The government of Australian Prime Minister Howard isn't known for public disagreements with U.S. President Bush. From sending troops to Iraq to blowing off the Kyoto Protocol, Howard is one of Bush's staunchest allies anywhere.
Open Process
That makes it all the more intriguing that Howard's treasurer, Peter Costello, would say the World Bank presidency should be open to citizens of any nation and based on merit. On Monday, Costello said the selection of the aid agency's leader should be an ``open, transparent process.''
It could just be that Costello wants the job. Yet Australia joins Brazil's Finance Minister Guido Mantega and South African Finance Minister Trevor Manuel in calling for change in the selection of the World Bank's president, who has always been a U.S. citizen nominated by the White House. Sadly, the process has been anything but transparent or open.

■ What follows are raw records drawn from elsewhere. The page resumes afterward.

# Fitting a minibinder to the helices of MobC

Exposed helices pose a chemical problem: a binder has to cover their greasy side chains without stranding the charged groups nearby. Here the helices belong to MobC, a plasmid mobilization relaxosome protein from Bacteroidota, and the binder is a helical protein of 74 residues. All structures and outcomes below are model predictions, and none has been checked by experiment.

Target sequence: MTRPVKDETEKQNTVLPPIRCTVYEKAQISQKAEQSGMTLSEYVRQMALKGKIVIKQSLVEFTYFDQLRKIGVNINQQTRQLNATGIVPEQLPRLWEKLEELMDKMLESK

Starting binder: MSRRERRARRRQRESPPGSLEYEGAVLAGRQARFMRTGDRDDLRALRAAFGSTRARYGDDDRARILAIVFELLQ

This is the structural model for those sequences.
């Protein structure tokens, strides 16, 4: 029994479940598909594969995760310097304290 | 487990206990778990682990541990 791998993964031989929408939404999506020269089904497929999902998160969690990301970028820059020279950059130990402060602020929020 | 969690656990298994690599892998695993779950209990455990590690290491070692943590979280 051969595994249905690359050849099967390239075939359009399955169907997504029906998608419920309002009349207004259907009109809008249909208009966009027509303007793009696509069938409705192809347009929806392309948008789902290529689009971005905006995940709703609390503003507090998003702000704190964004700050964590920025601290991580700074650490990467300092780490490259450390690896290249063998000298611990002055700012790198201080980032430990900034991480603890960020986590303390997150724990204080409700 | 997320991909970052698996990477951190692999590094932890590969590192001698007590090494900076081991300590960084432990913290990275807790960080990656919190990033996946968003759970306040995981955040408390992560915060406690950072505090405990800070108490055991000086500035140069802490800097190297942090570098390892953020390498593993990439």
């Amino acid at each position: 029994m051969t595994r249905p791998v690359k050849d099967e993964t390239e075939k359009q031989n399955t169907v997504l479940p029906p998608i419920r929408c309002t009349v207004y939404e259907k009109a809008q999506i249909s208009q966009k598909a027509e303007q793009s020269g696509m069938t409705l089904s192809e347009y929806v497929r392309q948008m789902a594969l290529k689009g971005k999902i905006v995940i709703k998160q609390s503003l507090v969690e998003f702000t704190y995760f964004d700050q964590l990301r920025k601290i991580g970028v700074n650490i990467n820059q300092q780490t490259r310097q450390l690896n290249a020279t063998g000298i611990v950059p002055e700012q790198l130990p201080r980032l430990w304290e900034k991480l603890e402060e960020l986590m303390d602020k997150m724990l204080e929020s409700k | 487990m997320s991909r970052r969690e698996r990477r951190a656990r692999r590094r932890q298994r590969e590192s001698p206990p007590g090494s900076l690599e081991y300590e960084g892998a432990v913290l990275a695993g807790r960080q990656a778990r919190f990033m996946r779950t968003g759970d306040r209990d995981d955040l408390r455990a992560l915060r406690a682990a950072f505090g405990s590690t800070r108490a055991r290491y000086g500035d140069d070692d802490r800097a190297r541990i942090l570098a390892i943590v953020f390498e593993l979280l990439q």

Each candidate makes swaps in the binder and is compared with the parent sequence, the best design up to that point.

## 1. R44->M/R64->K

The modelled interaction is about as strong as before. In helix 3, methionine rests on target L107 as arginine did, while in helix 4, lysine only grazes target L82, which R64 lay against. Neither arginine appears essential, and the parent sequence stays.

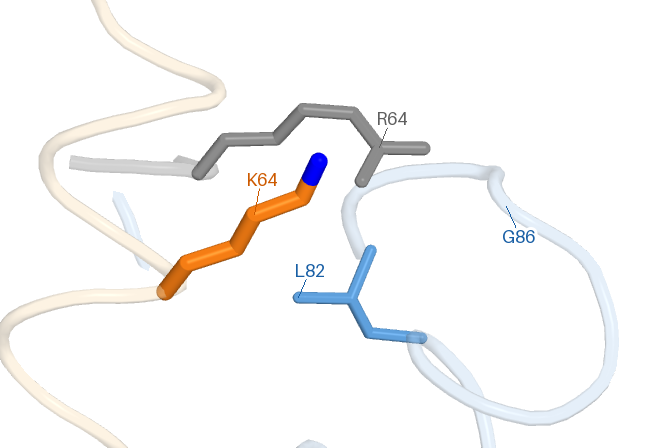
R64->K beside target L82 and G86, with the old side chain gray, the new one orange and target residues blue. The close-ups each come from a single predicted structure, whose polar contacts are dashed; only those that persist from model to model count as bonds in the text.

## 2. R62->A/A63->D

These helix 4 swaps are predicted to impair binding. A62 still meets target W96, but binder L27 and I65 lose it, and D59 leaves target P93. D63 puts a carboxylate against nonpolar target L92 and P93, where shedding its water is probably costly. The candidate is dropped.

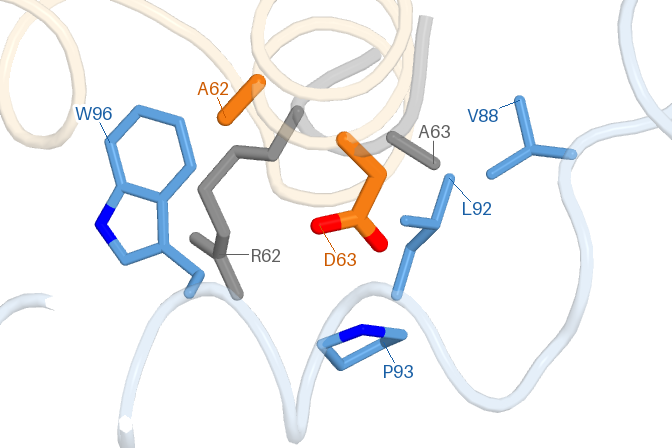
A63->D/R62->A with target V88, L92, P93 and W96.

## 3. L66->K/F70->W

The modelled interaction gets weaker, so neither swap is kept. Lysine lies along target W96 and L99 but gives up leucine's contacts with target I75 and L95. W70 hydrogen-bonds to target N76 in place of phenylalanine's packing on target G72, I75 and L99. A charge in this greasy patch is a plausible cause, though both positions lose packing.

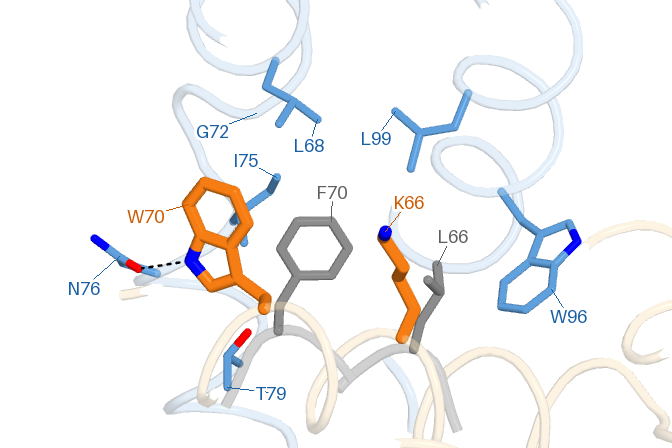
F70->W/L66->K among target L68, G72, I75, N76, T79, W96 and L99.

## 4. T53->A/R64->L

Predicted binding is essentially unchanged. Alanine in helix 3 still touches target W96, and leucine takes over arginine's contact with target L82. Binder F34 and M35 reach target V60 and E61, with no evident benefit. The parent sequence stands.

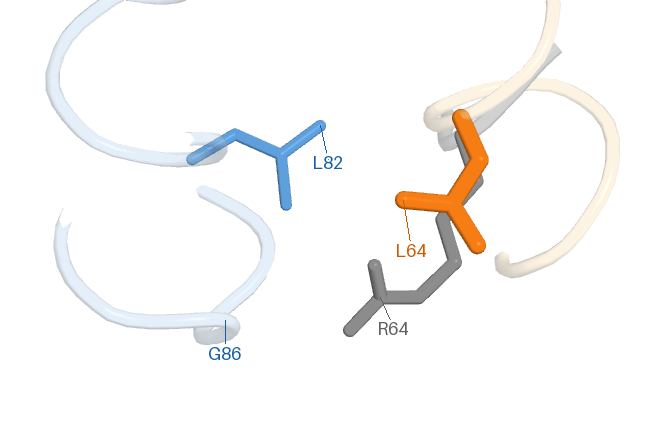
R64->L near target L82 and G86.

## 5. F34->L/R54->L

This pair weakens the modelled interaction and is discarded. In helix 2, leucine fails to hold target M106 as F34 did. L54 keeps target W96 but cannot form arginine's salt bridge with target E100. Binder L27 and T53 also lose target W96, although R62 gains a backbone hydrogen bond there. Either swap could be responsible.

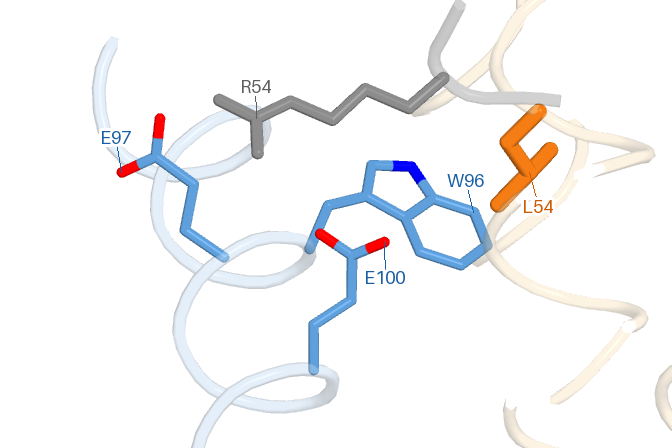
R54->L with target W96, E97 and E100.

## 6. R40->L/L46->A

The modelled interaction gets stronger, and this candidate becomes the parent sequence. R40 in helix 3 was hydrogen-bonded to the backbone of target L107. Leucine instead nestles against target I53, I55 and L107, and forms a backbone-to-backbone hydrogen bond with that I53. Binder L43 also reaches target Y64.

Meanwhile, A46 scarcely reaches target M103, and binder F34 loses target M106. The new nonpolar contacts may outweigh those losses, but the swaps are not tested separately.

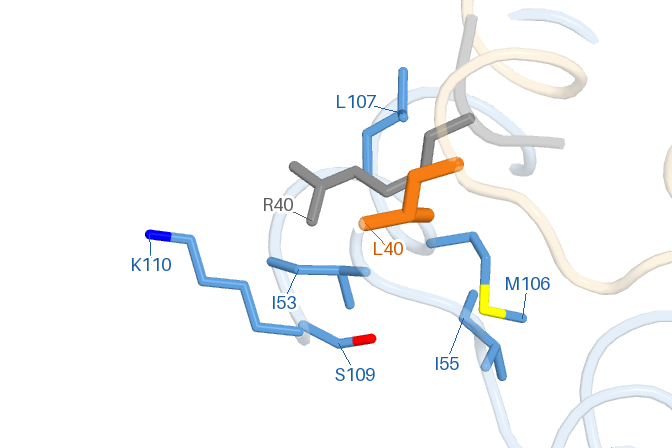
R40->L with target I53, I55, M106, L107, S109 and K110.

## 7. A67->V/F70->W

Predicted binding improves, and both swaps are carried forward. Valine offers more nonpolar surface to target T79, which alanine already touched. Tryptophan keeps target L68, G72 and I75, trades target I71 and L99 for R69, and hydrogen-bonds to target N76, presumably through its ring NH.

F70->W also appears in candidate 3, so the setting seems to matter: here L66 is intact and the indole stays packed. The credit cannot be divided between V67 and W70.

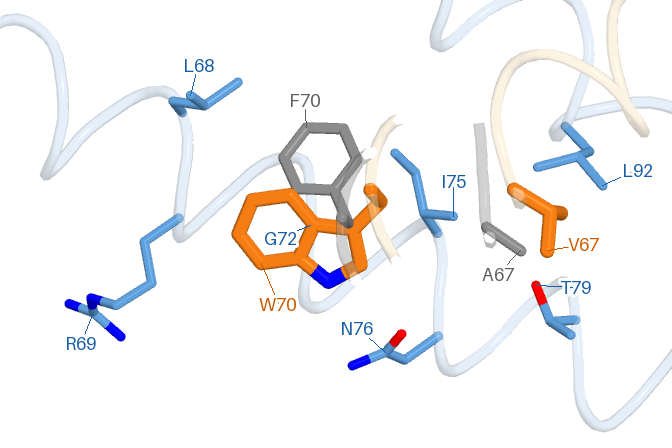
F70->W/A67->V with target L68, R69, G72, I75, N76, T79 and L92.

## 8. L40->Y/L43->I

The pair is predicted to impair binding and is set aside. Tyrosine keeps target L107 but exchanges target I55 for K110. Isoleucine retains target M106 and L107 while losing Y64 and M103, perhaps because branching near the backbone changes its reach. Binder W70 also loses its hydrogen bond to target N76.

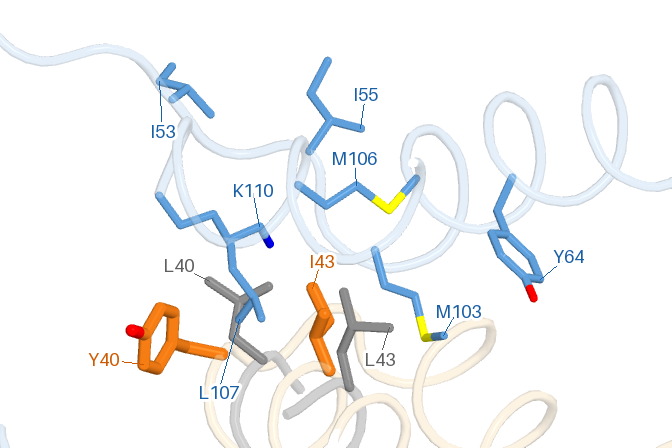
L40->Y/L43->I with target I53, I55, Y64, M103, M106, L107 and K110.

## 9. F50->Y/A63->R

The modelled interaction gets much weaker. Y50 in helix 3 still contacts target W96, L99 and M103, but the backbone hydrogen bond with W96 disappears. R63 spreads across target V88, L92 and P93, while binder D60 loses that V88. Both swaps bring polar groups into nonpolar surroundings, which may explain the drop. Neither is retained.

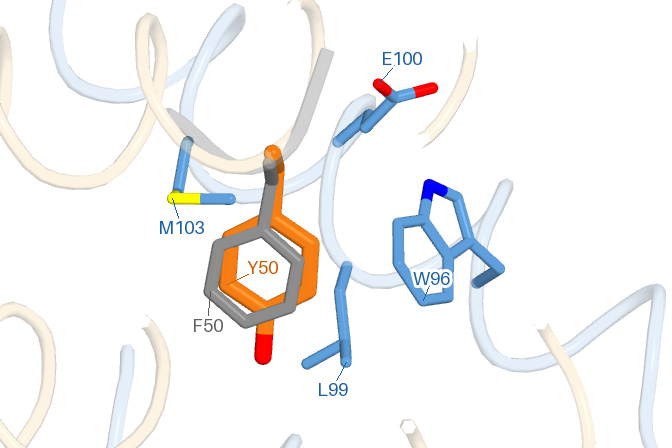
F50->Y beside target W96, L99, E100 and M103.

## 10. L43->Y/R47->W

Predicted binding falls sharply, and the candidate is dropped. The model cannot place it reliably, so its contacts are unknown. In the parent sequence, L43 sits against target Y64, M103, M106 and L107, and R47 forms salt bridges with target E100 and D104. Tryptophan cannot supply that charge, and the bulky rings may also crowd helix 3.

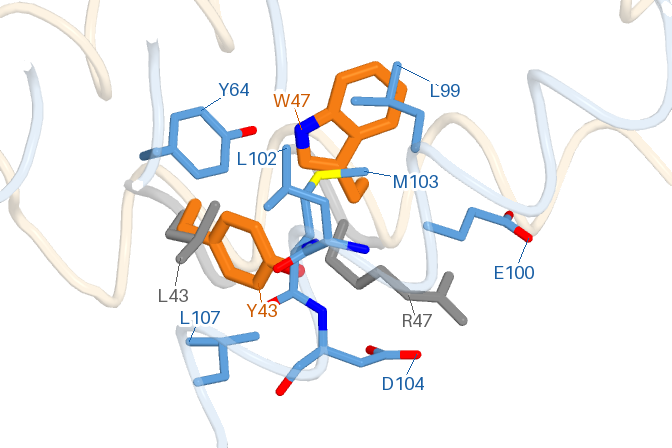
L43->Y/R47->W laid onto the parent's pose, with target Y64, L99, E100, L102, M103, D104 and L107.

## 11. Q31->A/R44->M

Of course, if the next World Bank head were to personify the direction of the global economy, he or she would be Asian. More than two-thirds of the world's poor live in Asia and no region can compare with its economic potential.
Australia's Call
Those calling for the World Bank to be dismantled also forget that such an institution has rarely been more important. China, India and other developing Asian economies comprise the new frontier of capitalism.
Yet rapid growth masks an array of risks like weak infrastructure, high poverty, inadequate education and nascent HIV/AIDS epidemics. Investors should keep in mind that if poverty holds back some Asian economies, the biggest and wealthiest ones will be undermined, too.
If the best candidate is British or Japanese or Indian or Brazilian or Australian, he or she should get the World Bank job. Let's hope Australia will be more successful than others in getting that point across in Washington.
* * *
Japan Airlines Corp. lost more altitude over the weekend after Standard & Poor's placed its long-term corporate ratings on credit watch with negative implications.
One wonders what took S&P so long.
The catalyst was a report that Asia's most indebted airline asked its banks to convert some debt into equity. Japan Airlines is seeking as much as 400 billion yen ($3.29 billion) of financial aid from its banks, the Nikkei newspaper reported on May 24. Under credit ratings criteria, a debt-for-equity swap is equivalent to a default on debt obligations.
Yet Japan Airlines has been in turbulence for some time. The struggling carrier is an intriguing microcosm of what ails Japan's economy even as it shakes off 15 years of minimal growth.
Japan Airlines is a bloated, uncompetitive, expensive, shareholder-unfriendly company -- not unlike Japan's entire economy in some ways.
Yes, Japan is back and Prime Minister Junichiro Koizumi made progress in shaking up Japan Inc. before stepping down last September. The economy will reap the dividends for years to come.
JAL and Japan
Yet to raise its game, Japan still needs to reduce public debt, increase competition, boost productivity, encourage entrepreneurship, attract more foreign capital, end its addiction to ultra-low interest rates and improve corporate governance.
Many of these challenges apply to Japan Airlines, too. Tackling them will help Japan and its companies fly higher.
(William Pesek is a Bloomberg News columnist. The opinions expressed are his own.)